[RECORDED DATA]
────
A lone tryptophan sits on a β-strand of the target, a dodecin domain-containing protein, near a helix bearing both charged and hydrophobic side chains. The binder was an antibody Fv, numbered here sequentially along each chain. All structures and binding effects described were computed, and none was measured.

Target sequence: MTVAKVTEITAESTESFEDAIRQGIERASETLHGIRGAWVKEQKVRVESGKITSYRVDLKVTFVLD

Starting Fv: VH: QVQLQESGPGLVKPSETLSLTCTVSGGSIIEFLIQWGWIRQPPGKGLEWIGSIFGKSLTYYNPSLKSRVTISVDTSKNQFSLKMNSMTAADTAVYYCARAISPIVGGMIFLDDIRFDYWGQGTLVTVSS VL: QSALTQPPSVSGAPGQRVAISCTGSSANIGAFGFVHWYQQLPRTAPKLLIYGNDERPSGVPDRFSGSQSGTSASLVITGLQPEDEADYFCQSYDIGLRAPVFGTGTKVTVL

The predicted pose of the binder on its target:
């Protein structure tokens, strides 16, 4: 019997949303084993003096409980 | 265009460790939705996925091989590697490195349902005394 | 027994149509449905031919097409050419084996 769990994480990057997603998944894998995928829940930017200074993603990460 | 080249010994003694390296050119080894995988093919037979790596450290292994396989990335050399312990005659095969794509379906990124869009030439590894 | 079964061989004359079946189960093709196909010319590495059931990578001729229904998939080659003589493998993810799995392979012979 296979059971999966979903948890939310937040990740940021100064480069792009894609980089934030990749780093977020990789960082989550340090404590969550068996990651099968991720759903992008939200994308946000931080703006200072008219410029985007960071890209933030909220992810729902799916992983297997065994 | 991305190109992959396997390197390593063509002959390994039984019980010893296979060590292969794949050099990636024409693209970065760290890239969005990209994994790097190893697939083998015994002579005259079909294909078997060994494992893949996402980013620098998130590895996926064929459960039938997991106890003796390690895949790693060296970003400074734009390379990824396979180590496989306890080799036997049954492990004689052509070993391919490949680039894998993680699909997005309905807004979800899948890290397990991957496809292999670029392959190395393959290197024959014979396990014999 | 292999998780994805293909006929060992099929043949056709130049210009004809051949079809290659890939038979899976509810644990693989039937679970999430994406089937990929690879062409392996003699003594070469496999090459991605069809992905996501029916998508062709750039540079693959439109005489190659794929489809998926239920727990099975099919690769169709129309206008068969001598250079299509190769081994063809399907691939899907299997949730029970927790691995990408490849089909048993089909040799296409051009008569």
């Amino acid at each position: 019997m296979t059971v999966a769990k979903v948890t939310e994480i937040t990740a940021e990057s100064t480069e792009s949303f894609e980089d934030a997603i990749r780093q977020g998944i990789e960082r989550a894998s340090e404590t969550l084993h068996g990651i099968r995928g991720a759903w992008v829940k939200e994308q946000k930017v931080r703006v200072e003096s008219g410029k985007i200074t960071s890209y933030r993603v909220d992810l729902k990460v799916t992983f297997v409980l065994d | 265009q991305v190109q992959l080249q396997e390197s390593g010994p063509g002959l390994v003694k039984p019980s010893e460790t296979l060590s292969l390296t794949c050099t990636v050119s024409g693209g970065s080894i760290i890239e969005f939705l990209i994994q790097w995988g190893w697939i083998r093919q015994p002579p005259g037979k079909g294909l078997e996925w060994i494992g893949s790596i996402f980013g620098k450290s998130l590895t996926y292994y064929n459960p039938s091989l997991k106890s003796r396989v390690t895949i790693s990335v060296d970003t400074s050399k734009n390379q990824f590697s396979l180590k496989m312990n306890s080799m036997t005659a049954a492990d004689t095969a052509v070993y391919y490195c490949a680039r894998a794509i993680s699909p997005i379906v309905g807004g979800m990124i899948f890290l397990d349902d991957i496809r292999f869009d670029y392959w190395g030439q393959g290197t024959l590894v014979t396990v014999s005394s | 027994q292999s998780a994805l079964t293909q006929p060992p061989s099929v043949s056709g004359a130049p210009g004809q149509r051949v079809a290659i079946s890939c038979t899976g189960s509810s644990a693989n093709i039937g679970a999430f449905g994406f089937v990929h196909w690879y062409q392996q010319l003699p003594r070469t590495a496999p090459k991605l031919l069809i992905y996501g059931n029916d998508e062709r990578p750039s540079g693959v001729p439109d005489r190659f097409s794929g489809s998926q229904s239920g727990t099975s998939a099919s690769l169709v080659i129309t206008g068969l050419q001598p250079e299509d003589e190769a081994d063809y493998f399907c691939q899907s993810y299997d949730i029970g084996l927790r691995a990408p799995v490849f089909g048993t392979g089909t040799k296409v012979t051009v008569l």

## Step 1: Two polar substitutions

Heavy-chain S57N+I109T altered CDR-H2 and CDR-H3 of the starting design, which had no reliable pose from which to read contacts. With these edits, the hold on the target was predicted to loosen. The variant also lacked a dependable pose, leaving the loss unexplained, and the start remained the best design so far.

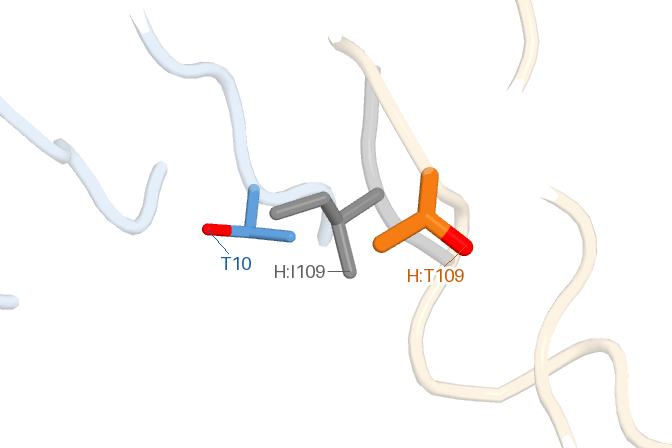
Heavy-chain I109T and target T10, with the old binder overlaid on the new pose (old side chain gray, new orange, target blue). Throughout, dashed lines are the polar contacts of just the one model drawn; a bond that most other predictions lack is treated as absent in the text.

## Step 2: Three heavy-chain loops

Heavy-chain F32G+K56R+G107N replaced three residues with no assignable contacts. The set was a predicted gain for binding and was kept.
────
[PROBLEM TO SOLVE] Among the lines in the material above, some may hold "chain". State how many do, and add nothing.

[OUTPUT OF THE TASK] 5